*Assignment:*
Print the data below exactly, but only the lines from the one containing "F4K, laid onto" down to the one containing "User: What about", inclusive.

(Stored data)
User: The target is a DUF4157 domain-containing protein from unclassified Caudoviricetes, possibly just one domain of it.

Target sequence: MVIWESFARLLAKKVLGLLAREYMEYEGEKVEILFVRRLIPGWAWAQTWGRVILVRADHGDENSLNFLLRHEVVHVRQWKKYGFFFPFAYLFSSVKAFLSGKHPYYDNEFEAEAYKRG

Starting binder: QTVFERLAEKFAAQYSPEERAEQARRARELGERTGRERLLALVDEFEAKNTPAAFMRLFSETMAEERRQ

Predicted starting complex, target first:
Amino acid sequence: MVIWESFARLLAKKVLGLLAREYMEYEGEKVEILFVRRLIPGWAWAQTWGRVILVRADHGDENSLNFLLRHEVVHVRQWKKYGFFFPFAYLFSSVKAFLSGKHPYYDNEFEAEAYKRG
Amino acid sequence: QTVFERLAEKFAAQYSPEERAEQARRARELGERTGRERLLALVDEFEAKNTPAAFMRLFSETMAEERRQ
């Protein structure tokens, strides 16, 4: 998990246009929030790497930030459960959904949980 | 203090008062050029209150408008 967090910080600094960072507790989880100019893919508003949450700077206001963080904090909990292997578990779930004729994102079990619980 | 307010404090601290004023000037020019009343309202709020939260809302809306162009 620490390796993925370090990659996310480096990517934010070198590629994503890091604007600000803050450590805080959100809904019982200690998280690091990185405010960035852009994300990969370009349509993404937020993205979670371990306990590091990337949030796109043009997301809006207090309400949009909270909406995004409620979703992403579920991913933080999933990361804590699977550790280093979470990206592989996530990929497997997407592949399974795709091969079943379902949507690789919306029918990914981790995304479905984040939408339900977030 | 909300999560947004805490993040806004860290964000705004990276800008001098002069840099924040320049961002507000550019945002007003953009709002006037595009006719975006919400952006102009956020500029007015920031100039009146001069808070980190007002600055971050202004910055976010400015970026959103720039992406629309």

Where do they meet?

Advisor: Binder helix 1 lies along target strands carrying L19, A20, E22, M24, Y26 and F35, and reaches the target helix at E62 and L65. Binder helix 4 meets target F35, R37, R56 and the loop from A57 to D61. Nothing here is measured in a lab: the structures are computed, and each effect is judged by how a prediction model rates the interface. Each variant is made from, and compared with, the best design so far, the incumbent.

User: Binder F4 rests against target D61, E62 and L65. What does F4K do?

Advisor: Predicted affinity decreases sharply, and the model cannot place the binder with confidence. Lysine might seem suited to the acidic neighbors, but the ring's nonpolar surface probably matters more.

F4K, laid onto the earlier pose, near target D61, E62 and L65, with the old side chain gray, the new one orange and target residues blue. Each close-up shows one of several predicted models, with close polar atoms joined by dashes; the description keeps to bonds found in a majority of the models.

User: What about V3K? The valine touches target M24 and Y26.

* * *

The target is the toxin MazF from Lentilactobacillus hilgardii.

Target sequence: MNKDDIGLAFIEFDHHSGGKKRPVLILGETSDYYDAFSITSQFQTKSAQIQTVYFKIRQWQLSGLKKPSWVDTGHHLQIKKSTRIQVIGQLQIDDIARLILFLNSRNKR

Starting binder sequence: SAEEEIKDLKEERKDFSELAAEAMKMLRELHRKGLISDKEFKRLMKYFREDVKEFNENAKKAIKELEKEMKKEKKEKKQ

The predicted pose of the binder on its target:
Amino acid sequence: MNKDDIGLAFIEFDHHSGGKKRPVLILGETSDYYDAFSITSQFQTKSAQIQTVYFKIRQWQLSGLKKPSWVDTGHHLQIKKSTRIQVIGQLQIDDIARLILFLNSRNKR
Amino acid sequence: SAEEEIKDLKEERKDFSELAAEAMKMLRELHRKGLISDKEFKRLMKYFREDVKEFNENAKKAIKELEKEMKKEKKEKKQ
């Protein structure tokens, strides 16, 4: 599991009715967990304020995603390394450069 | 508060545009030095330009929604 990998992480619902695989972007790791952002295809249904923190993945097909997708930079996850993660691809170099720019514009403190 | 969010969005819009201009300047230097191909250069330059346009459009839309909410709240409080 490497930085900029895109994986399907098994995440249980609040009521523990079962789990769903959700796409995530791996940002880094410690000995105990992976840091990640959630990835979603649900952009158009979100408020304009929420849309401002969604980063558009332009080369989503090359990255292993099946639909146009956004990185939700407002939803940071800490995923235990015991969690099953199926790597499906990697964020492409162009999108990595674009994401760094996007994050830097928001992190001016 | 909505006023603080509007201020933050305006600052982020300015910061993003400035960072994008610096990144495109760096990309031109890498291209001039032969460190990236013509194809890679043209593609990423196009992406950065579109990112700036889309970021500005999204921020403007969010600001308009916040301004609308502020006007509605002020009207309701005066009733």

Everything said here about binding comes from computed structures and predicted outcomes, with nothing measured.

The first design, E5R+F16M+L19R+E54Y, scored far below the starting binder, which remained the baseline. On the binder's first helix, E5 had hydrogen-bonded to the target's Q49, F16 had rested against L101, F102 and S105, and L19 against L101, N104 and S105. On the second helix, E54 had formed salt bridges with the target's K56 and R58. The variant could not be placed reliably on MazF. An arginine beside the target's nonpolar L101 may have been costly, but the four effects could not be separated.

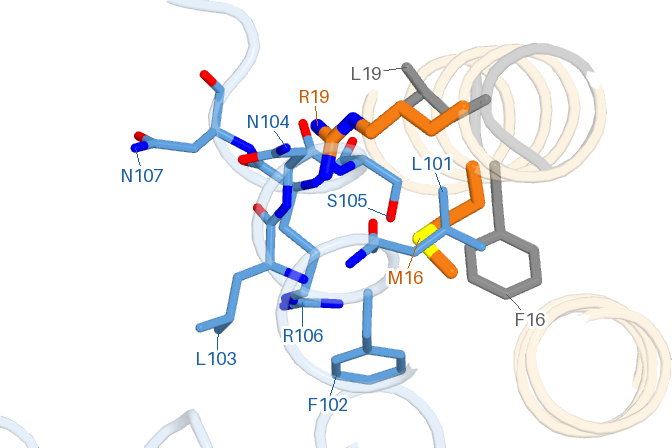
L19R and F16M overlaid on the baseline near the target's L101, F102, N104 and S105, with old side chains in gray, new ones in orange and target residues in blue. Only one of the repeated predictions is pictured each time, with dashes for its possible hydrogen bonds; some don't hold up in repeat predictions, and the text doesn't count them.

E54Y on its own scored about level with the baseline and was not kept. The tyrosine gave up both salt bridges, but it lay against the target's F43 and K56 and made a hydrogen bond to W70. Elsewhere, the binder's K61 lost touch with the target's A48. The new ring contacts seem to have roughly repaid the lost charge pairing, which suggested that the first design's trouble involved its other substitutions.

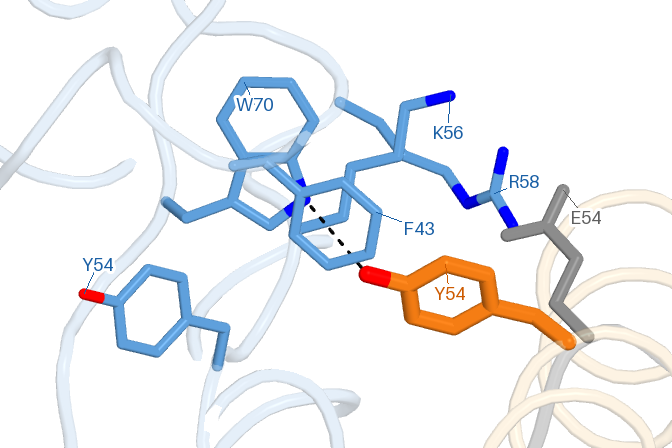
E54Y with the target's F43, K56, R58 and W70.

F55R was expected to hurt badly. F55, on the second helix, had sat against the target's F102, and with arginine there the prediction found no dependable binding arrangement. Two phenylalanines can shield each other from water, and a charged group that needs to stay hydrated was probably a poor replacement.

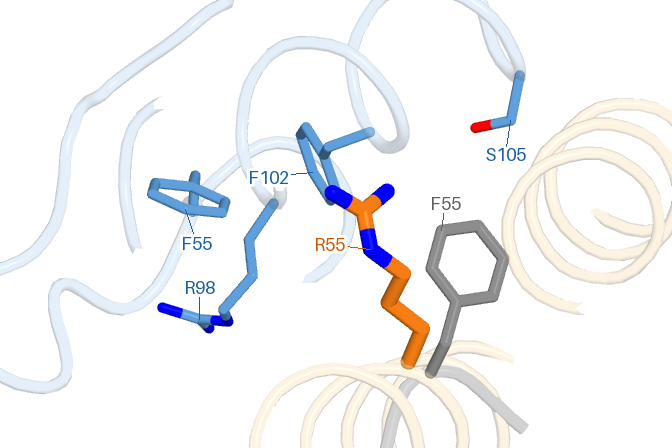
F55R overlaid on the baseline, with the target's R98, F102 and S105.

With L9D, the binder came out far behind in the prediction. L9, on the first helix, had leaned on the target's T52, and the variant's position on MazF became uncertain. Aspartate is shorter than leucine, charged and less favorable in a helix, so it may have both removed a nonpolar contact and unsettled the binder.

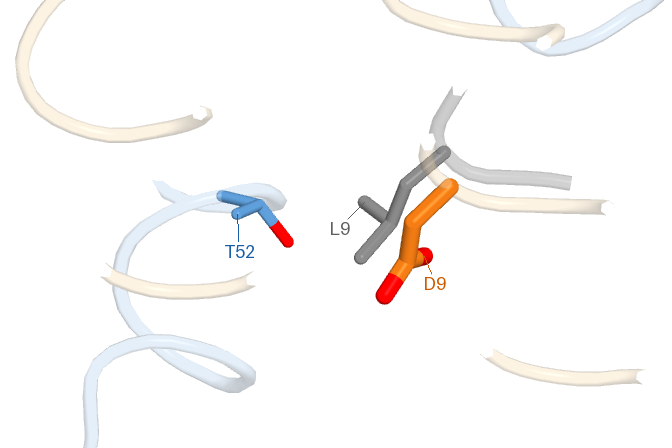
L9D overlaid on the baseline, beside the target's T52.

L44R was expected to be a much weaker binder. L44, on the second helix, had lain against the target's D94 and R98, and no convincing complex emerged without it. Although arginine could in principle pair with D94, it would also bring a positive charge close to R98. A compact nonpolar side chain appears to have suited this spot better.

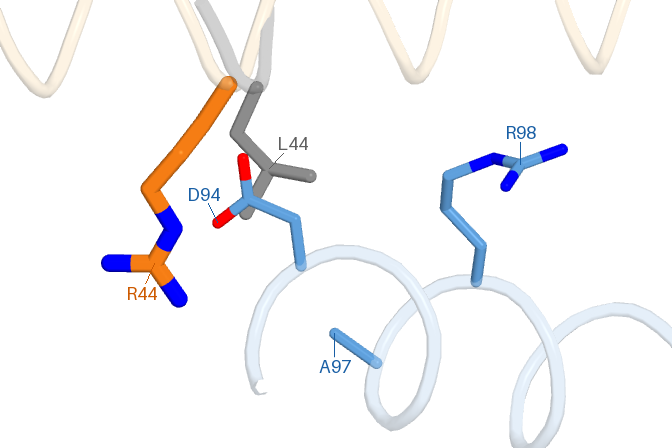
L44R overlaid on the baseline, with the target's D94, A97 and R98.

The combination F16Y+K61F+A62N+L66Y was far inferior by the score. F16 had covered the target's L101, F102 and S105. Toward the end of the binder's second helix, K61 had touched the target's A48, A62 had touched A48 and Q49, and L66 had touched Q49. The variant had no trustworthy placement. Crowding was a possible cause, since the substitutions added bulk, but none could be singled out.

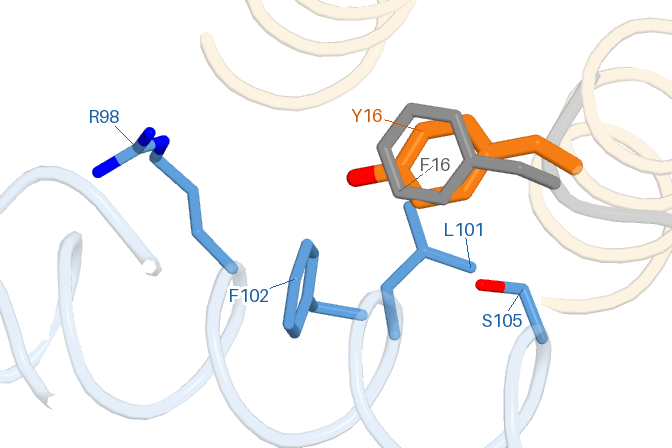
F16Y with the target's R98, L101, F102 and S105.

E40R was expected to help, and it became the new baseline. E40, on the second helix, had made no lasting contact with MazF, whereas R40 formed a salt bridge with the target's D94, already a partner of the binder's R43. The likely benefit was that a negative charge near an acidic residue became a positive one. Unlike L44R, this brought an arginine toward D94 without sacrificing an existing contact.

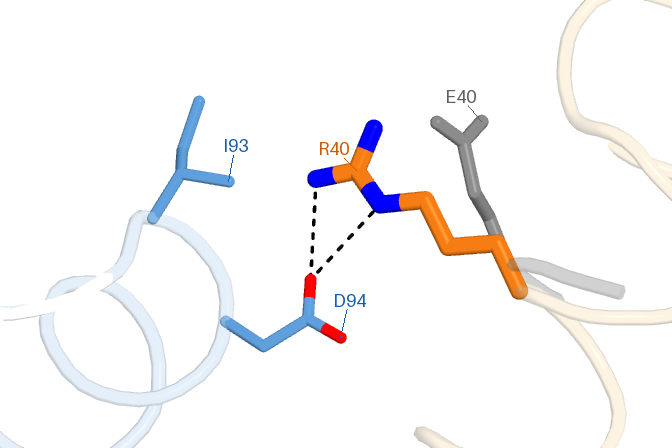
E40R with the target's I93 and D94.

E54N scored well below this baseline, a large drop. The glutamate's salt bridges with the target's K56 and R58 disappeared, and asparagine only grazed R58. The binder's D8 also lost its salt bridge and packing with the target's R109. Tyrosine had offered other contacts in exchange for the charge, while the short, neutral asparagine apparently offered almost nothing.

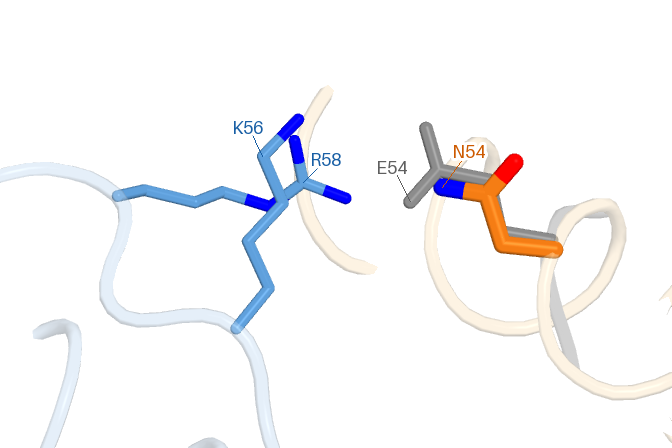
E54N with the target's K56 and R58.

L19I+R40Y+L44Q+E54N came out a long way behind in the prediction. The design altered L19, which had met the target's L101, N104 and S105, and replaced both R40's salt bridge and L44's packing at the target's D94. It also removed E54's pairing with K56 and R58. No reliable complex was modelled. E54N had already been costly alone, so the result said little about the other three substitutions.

*Problem solution:*
F4K, laid onto the earlier pose, near target D61, E62 and L65, with the old side chain gray, the new one orange and target residues blue. Each close-up shows one of several predicted models, with close polar atoms joined by dashes; the description keeps to bonds found in a majority of the models.

User: What about V3K? The valine touches target M24 and Y26.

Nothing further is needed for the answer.